The governor setup the coastal office to create a central place for all the payments to be deposited, LaFleur said.

“Basically, it is law that when these funds come in, send it to coastal,” he said. “It’s setup to handle all the proceeds.”

That way everything is accounted for and a protocol is established to check how each dollar can be spent.

“This is going to permanently put in place the policy that we need to ensure that those dollars are spent correctly,” LaFleur said.

The state Department of Treasury originally sent Landry’s office $7 million to cover legal expenses related to the lawsuit.

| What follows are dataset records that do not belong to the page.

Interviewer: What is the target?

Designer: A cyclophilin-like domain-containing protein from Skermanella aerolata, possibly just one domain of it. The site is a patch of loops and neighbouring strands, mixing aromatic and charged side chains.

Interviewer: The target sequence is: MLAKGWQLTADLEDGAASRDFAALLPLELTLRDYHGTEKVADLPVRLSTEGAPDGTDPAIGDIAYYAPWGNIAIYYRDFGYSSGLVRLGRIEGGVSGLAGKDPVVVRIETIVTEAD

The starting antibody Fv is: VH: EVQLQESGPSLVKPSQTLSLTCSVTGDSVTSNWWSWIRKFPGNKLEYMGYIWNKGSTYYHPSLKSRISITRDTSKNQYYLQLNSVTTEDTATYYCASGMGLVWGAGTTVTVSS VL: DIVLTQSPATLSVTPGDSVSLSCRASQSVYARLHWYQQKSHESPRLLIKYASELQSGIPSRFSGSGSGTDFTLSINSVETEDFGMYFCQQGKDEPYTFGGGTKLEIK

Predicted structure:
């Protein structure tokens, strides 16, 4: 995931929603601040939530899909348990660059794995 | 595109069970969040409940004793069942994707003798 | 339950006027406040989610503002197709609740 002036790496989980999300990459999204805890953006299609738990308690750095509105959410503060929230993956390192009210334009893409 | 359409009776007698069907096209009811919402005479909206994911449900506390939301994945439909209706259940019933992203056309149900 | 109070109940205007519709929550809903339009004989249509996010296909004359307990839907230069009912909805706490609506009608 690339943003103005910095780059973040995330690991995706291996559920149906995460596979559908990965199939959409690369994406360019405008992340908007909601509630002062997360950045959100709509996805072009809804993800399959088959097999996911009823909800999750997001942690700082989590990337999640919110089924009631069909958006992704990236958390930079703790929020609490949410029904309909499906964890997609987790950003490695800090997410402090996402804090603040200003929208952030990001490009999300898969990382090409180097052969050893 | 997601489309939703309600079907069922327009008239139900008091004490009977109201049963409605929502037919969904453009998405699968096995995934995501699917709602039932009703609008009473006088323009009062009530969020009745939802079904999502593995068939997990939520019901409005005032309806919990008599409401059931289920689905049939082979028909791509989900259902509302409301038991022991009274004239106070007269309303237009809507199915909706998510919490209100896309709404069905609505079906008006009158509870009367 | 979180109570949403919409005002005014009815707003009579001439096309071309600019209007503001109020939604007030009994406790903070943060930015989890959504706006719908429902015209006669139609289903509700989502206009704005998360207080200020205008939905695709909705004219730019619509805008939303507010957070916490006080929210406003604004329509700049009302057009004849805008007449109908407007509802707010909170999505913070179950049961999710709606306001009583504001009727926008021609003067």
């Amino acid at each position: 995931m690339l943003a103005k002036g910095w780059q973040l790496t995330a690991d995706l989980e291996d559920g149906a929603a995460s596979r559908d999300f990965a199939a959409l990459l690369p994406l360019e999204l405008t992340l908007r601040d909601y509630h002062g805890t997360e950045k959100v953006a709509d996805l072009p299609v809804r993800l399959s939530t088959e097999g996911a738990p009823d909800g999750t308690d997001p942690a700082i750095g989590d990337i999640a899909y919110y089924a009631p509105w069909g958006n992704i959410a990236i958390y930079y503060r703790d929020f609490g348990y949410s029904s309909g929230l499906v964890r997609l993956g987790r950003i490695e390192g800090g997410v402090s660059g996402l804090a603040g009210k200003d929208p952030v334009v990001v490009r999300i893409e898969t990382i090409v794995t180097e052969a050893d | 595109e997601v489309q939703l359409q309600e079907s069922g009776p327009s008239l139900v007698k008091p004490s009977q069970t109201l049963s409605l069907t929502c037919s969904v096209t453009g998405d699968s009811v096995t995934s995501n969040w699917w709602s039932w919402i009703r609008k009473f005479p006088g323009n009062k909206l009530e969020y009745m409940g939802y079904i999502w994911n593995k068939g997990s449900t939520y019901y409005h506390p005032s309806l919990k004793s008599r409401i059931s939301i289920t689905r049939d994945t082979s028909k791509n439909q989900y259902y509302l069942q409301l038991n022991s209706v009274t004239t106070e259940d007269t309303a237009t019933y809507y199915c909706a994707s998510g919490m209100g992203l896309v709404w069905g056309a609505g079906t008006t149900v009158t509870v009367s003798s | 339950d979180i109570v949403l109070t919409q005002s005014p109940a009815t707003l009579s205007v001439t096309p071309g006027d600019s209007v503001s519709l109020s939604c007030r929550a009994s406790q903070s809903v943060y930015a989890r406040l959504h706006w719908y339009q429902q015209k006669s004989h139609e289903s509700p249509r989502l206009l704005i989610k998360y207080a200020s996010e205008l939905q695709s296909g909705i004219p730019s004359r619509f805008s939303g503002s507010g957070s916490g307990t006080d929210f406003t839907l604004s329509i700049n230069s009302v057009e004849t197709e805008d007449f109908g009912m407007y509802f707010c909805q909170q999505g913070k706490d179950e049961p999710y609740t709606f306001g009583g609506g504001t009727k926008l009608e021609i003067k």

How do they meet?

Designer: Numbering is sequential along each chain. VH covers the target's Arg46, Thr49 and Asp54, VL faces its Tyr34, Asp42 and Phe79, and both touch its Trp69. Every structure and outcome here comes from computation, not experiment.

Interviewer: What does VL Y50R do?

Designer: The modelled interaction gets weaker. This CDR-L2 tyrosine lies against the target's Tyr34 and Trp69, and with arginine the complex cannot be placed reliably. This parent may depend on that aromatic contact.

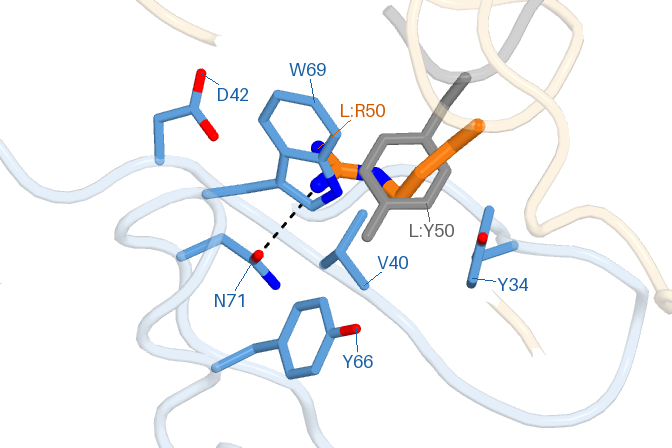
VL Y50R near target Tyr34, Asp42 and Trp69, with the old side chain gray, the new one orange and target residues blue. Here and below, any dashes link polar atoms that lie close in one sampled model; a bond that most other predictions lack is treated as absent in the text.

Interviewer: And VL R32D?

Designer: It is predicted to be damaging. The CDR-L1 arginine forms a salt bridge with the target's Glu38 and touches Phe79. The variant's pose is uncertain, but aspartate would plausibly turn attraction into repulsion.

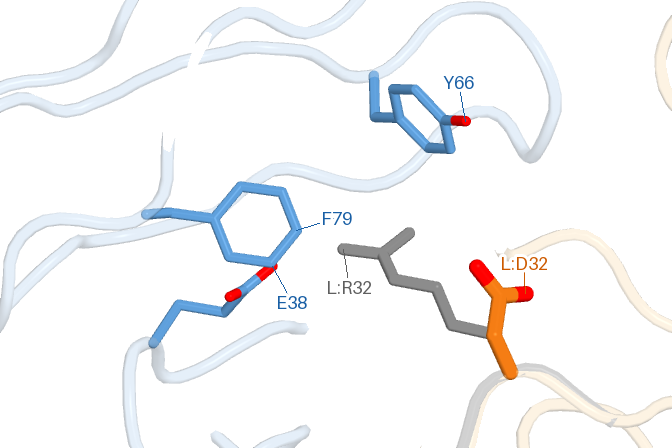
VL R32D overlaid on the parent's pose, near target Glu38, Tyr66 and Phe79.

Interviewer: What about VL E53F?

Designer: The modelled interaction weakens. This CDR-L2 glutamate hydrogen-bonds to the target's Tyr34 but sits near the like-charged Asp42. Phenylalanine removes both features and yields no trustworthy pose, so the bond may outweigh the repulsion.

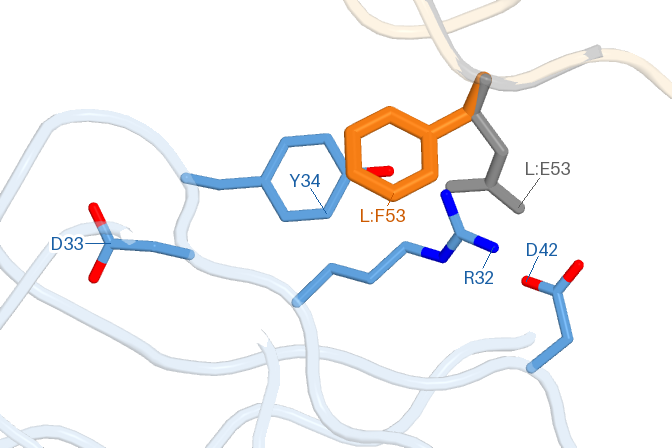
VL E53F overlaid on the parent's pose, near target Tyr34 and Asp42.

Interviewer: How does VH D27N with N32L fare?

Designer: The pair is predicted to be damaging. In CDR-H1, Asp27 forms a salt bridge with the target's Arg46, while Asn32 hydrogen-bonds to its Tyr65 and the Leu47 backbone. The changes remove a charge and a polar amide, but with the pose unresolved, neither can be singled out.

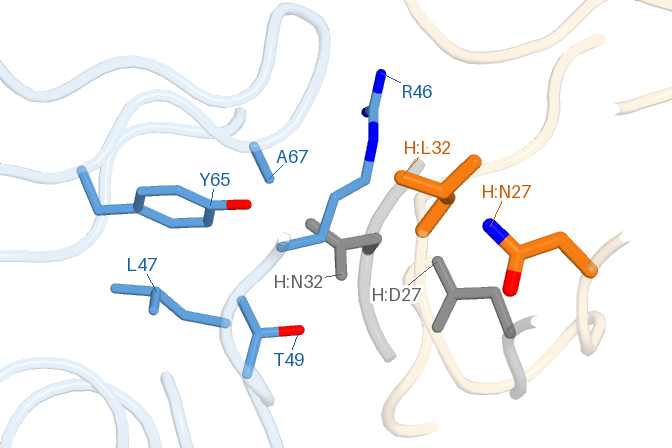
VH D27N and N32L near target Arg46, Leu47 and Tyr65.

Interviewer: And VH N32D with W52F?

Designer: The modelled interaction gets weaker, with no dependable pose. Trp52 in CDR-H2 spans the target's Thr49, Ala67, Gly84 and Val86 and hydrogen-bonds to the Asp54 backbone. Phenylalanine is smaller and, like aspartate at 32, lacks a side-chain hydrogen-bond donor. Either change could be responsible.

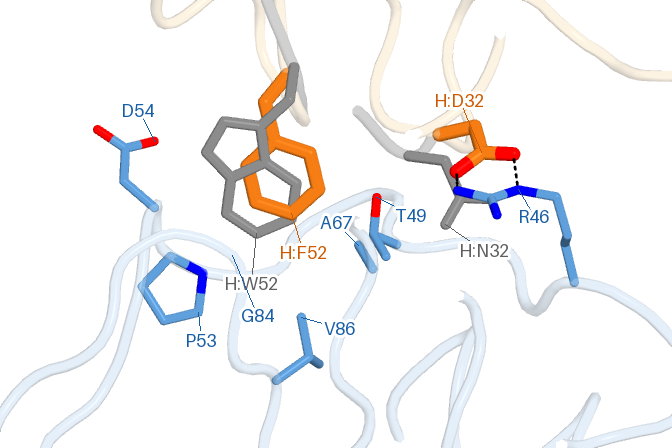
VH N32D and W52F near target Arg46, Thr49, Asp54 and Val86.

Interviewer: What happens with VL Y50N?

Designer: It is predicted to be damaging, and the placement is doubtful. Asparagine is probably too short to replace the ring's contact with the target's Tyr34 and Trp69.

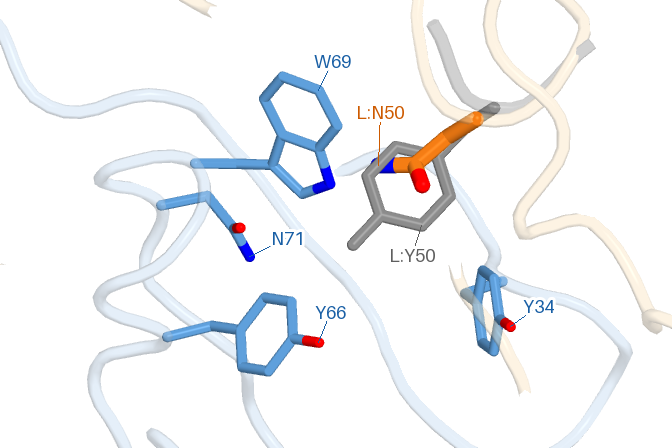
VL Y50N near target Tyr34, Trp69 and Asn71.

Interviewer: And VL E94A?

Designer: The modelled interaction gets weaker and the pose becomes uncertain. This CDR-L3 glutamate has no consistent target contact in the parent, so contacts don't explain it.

The governor’s administration had said the AG should get $5 million and treasury should get $16.6 million to repay a loan to the AG’s office from state reserves that reimbursed legal expenses.

The two recent payments to cover litigation costs and natural resource damage assessment costs replace money the state already spent, Wisher said.

”We believe the money borrowed from the treasury should be repaid from an even split between these two pots of money," she said. "The remaining funds should be distributed in accordance with pre-existing appropriation directives from the legislature or current legislative will."

Landry has said the $7 million reversal could harm operations at his office, the AP reported.

LaFleur said that while the AG budgeted up to that amount, records show it should only be reimbursed for approximately $4.3 million. The coastal office will handle reimbursing those documented expenses.